Market Basket Analysis – Mining Frequent Pairs in Python

Have you ever asked yourself how the store managers decide on product shelf placement in retail stores? There must be some strategy behind it, right? It can’t be just a random choice. Almost on daily basis, you receive product purchase recommendations from variety of sources where you have left your “digital fingerprint”. In many cases these recommendations make sense, what leaves you puzzled, how did they figured it out?

The Market Basket Analysis is perhaps the most famous method in Association Mining techniques arsenal. It’s all about finding frequent pairs, triples, quadruples of products from historical transactions or market baskets.
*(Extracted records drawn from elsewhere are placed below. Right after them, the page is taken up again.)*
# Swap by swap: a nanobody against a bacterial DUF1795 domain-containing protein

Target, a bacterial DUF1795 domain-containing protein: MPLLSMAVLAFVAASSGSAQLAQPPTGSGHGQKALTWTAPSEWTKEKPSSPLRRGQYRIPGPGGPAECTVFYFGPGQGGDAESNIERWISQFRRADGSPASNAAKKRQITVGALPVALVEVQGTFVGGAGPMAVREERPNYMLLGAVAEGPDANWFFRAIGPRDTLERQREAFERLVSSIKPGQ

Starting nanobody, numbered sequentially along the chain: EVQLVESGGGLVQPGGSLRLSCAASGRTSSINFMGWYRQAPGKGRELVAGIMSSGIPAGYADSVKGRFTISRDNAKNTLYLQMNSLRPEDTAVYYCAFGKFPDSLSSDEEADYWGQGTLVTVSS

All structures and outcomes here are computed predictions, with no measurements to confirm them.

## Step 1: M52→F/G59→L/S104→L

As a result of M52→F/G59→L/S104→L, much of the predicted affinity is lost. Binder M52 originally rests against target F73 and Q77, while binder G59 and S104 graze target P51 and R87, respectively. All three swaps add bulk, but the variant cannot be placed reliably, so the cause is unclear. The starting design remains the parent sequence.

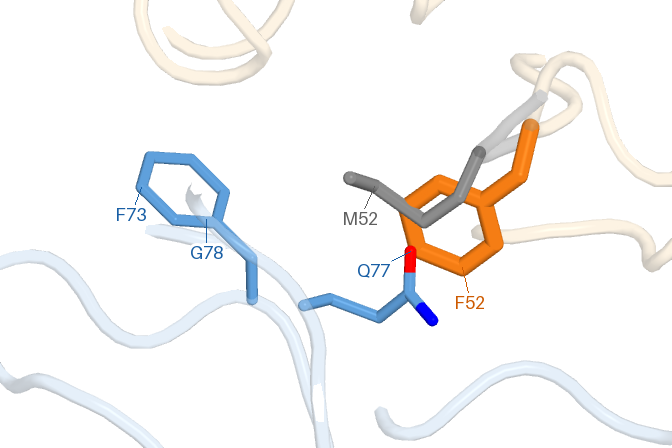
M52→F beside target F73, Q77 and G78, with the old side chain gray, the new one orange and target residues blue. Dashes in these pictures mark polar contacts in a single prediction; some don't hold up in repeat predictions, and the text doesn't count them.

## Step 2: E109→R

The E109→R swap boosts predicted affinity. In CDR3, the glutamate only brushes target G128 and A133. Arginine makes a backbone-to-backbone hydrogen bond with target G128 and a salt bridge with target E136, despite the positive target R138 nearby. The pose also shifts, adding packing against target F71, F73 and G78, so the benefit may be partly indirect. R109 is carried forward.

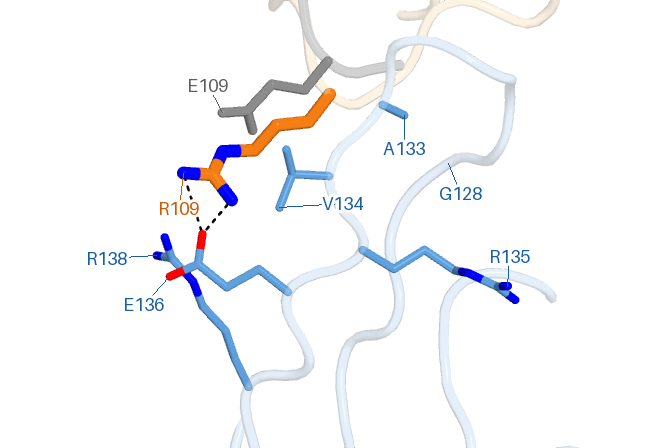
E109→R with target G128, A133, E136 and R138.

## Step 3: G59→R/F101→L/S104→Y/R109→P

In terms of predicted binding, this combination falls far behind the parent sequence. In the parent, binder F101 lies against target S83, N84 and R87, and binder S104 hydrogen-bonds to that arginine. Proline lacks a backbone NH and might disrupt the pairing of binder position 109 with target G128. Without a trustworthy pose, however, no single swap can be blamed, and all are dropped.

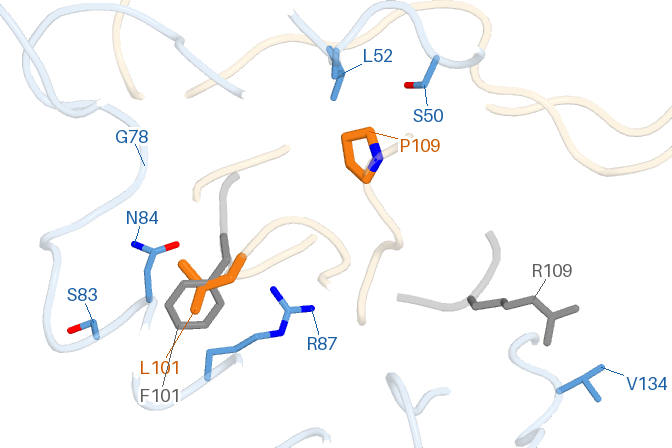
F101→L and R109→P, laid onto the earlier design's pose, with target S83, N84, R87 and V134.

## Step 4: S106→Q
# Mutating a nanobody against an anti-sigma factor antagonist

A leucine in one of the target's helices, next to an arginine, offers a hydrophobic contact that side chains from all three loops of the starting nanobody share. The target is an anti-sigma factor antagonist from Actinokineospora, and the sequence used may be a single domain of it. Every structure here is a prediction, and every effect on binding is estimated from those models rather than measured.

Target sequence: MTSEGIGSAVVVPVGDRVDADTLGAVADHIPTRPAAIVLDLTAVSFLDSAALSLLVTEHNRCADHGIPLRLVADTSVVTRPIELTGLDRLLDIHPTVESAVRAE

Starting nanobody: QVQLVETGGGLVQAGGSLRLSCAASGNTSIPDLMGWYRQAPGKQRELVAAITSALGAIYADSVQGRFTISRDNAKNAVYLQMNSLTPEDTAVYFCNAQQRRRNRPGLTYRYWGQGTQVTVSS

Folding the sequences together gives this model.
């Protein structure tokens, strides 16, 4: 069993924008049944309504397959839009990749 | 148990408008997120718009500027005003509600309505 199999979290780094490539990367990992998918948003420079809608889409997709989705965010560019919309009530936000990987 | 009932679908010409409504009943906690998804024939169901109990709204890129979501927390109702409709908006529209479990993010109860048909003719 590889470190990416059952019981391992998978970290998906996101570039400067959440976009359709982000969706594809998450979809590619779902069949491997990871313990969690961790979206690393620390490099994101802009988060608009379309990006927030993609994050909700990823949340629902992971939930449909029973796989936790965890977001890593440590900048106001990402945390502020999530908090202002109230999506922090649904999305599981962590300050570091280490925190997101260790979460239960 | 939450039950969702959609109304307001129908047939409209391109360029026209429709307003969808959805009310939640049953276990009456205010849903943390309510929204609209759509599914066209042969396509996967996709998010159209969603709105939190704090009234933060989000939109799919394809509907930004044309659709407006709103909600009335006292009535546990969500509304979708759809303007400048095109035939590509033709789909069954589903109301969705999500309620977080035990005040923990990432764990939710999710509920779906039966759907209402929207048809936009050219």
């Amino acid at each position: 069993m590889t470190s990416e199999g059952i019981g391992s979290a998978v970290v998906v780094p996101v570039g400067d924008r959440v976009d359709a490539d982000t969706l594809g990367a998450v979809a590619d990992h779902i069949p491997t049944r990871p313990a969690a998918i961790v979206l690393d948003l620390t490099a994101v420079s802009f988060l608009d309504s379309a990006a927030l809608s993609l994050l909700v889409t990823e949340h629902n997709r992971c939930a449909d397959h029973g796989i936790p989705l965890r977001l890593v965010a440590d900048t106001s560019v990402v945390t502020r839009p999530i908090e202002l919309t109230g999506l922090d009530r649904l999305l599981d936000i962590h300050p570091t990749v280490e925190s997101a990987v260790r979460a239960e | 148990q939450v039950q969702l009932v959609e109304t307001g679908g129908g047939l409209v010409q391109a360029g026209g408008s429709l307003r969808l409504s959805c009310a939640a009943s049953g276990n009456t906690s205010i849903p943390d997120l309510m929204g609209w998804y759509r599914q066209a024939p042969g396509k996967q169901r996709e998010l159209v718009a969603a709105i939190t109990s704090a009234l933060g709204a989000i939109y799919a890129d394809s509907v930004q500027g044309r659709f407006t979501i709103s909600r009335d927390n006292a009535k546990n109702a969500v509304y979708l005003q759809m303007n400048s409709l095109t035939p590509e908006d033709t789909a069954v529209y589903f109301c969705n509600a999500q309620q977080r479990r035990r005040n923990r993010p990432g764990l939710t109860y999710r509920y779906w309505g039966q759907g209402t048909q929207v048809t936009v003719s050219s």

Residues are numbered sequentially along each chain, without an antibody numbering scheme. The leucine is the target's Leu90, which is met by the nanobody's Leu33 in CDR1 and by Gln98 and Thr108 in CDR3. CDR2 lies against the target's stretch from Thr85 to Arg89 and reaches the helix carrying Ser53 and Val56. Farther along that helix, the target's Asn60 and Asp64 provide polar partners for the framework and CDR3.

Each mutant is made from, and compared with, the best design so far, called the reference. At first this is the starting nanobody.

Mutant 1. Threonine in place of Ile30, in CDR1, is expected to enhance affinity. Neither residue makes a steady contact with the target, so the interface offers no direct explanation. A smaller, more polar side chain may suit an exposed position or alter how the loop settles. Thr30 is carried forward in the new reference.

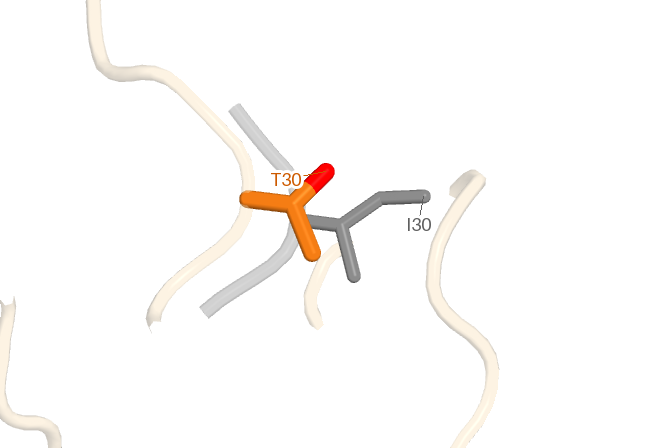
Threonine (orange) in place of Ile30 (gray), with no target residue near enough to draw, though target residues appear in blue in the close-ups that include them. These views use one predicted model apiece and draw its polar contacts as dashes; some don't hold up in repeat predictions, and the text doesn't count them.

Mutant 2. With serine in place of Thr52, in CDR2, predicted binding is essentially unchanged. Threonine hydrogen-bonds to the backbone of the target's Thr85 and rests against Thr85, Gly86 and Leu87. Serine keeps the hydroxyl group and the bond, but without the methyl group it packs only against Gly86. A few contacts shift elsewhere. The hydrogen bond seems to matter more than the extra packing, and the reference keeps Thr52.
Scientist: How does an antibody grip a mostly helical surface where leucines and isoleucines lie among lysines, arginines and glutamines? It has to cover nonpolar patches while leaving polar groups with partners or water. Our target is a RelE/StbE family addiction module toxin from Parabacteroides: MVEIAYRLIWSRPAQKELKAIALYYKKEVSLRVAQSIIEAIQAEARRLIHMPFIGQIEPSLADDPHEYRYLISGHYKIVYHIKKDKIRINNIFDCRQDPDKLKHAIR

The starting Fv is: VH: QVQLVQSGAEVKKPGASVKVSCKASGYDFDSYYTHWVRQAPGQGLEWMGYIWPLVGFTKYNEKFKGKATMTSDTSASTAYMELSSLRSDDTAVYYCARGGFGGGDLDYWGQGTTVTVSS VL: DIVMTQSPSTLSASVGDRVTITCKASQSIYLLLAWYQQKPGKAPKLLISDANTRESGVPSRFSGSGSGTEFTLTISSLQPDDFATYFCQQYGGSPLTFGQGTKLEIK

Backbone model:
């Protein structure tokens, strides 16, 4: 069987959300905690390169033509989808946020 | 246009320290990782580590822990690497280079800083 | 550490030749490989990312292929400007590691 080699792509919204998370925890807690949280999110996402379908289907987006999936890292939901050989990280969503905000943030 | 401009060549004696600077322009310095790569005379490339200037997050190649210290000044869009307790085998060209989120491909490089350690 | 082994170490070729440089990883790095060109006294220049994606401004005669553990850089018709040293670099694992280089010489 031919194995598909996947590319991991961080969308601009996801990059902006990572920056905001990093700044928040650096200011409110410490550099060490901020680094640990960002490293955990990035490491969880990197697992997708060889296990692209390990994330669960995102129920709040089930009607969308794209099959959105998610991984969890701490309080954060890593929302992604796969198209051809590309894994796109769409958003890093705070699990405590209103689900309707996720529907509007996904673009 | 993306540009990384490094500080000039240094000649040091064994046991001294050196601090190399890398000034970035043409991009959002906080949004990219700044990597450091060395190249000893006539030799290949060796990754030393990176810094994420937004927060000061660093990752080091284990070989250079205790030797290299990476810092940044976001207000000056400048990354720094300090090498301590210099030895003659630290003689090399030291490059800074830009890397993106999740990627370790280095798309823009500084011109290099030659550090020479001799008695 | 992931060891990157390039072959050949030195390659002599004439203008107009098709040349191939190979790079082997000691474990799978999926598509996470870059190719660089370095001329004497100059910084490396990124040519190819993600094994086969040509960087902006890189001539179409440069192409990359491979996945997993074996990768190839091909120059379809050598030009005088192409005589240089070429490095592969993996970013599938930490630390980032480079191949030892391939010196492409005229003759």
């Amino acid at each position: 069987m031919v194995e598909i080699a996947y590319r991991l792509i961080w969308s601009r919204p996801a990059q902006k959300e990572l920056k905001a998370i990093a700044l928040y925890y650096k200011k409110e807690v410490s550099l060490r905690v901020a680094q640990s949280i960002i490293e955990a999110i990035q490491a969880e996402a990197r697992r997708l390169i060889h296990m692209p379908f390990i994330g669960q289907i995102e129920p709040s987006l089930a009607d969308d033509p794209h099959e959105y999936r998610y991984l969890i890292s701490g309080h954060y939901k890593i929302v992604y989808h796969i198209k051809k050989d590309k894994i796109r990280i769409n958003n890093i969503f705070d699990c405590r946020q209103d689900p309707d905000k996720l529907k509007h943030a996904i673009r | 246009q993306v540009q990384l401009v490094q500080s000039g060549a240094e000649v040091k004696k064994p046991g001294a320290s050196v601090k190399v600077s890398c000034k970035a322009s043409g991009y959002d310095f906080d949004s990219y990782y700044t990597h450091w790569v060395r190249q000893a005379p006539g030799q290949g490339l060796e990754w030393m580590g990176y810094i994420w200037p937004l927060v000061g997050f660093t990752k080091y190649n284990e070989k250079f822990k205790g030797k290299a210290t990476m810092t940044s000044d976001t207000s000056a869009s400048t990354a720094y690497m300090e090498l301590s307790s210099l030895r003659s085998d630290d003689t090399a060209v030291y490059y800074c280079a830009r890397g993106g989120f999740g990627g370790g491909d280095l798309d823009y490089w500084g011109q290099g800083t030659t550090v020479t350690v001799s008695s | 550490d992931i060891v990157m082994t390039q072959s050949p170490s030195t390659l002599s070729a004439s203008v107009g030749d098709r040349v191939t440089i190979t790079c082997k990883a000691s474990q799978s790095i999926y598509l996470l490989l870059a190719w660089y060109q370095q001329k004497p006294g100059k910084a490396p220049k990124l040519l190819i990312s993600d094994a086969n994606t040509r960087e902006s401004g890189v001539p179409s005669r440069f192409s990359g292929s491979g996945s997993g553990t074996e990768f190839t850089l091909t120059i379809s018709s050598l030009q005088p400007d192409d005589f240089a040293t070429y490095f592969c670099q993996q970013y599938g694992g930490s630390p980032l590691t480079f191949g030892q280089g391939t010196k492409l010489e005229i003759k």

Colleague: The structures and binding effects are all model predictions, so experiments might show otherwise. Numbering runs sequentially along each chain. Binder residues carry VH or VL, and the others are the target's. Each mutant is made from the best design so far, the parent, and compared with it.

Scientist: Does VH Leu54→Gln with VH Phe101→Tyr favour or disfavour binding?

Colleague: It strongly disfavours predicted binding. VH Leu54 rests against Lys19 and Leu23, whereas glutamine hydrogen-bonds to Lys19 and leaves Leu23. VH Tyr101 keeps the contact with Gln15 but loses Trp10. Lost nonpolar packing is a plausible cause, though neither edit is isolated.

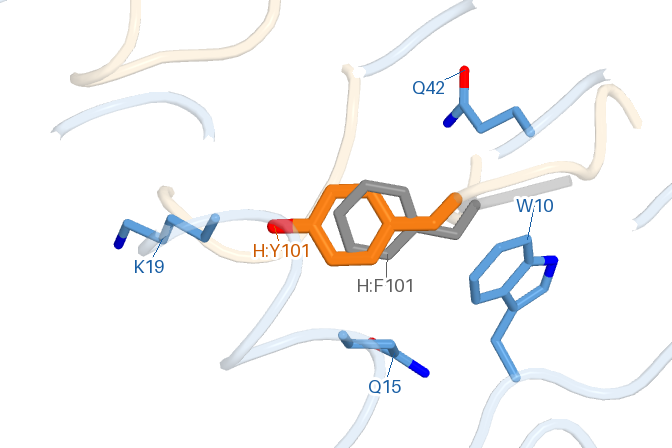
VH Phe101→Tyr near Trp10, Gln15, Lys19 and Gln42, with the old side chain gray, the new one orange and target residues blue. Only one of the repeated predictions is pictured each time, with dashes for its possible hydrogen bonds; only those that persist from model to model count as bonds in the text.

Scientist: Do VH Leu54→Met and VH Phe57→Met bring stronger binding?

In this post I’ll show you small example how to implement Market Basket Analysis in Python. So let’s start…

The picture below visualizes our historical transactions. For the sake of simplicity, there are only 8 transactions, from 0 to 7. Transaction number 2 implies the market basket containing Balsamico, Mozzarella and Wine. Basket number 5 contains only Pasta and Wine.

dzenan-hamzic-basket-analysis-products

Each basket is a vector of bit values. Bit stands for 1 if the column product is in the basket, and 0 otherwise.

transaction_df = pd.DataFrame({'Beer' : [1,0,1,0,1,0,0,1],
                               'Coke' : [0,1,1,0,1,0,0,1],
                               'Pepsi' : [1,0,0,1,0,0,1,0],
                               'Milk' : [0,1,0,1,1,1,0,1],
                               'Juice' : [0,0,1,0,0,1,1,1]})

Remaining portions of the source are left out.